I think we are becoming a different people. Just look at the way people use phones now. Previously you'd have an address book. You wouldn't carry it with you, so you still needed to remember people's #'s that you speak with frequently. Now, cell phone. You don't have to remember a single # ever now. With such hard drive sizes, you don't have to remember anything you send in email - just search for it. With bookmarking services you don't have to remember where to find things (combined with browser histories and searching the history it is nuts). Even with banking you see it, your bills can get taken right out of your account, you don't have to remember to mail off a check every month, it just gets paid - also on the other end, direct deposit - no trips to the bank to deposit your paycheck. So, people don't have to remember much these days. But they do need one thing:

"Knowledge is good, method is good, but one thing beyond all others is necessary; and that is to have a head, not a pumpkin, on your shoulders and brains, not pudding, in your head" - A.E. Housman

That quote is wildly off-topic, but relevant :)

Posted by: JohnO at November 23, 2005 03:11 PM

"Slowly but steadily, the internet comes to mediate the way we take in and disgorge information, ultimately influencing, even reshaping, the very way our minds work."

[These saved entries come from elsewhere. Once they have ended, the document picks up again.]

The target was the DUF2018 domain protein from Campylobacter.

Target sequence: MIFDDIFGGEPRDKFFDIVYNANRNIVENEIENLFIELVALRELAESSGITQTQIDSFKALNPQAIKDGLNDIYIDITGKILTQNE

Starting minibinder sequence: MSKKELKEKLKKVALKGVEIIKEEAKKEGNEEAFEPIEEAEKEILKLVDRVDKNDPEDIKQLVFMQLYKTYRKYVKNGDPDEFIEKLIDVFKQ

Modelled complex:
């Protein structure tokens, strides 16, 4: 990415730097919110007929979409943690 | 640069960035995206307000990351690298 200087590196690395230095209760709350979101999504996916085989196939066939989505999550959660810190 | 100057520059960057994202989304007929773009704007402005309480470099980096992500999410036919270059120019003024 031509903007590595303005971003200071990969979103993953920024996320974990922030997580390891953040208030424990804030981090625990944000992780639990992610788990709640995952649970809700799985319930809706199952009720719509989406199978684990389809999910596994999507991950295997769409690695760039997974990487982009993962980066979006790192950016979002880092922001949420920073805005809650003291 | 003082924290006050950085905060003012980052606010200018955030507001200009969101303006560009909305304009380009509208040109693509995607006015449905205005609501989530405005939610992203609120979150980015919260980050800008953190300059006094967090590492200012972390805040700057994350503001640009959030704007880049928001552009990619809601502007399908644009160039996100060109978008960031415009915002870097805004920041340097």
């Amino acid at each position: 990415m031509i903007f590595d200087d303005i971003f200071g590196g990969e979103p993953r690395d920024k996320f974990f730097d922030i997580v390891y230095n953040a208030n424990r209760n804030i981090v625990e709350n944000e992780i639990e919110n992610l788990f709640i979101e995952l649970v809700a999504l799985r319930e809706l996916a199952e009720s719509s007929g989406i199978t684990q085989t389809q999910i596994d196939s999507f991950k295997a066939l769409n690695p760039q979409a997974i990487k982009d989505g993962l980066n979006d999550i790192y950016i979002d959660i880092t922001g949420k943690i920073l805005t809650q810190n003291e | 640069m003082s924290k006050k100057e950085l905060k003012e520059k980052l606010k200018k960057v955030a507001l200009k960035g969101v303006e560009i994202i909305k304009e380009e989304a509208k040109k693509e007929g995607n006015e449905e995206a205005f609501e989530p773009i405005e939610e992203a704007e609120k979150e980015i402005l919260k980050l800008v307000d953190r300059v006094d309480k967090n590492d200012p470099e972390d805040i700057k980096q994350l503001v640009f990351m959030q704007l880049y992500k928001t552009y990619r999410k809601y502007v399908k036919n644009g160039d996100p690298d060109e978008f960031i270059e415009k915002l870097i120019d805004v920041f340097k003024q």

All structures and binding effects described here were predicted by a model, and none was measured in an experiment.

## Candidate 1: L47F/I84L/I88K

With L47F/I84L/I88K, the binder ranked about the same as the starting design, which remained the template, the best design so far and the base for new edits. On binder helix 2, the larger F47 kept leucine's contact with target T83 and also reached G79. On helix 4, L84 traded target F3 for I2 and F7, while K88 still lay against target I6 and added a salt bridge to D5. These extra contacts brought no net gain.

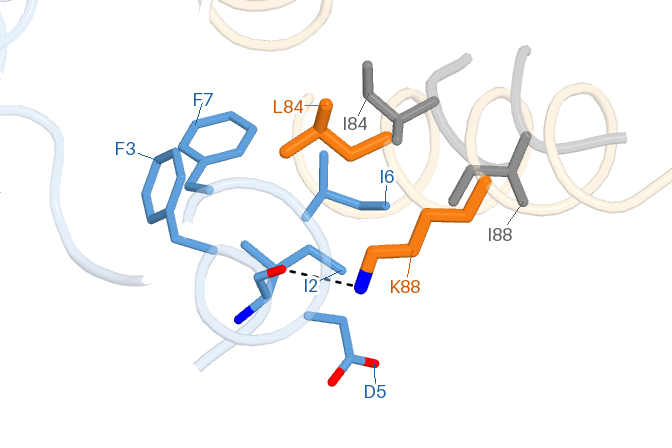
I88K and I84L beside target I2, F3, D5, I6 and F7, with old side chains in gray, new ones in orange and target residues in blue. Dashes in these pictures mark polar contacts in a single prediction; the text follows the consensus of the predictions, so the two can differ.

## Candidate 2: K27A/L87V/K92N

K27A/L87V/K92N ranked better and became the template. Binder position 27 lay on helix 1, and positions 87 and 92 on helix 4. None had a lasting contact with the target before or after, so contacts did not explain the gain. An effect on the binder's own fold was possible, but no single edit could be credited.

That ship sailed when printing became widespread, (and perhaps more so with television). Humans were not optimized to sit all day reading and typing (for those who are so comparatively privileged to have such jobs). But really, the effects can't be all that large, given that the shift away from being hunter-gathers for survival, hasn't seemed to make any *deep* change in the very way our minds work (which some would argue is a problem!).

Fast chatter isn't conducive to deep thought, that's a reasonable point. But this is also not the REPLACEMENT OF SELF (except in some extremely silly people's hype).

I suggest a deserved skewering of marketing sleaze is being misdirected into too much inveighing about the degeneracy of our modern age.

Posted by: Seth Finkelstein at November 23, 2005 05:06 PM

I don't think you need to be scared, Nick.

For one case that I know well, my blogging makes me smarter because occasionally people comment in what an ass I am and correct my mistaken views and hasty responses. And my Personalized Home page makes me smarter because I can see the feeds from RoughtType and Between the Lines and other articulate and diligent sources with the courage to question and learn. This discovery has just about made my year, I don't mind confessing.

Happy Thanksgiving, Nick. This post was a nice holiday break, a healthy mix with your usually well honed and rhetorically sound habit of trying to cast away the temptations of easy publishing.

You have my sincere regard, as you do make the Blogosphere a better place. Even though I think you got the title wrong: "Does IT Suck?"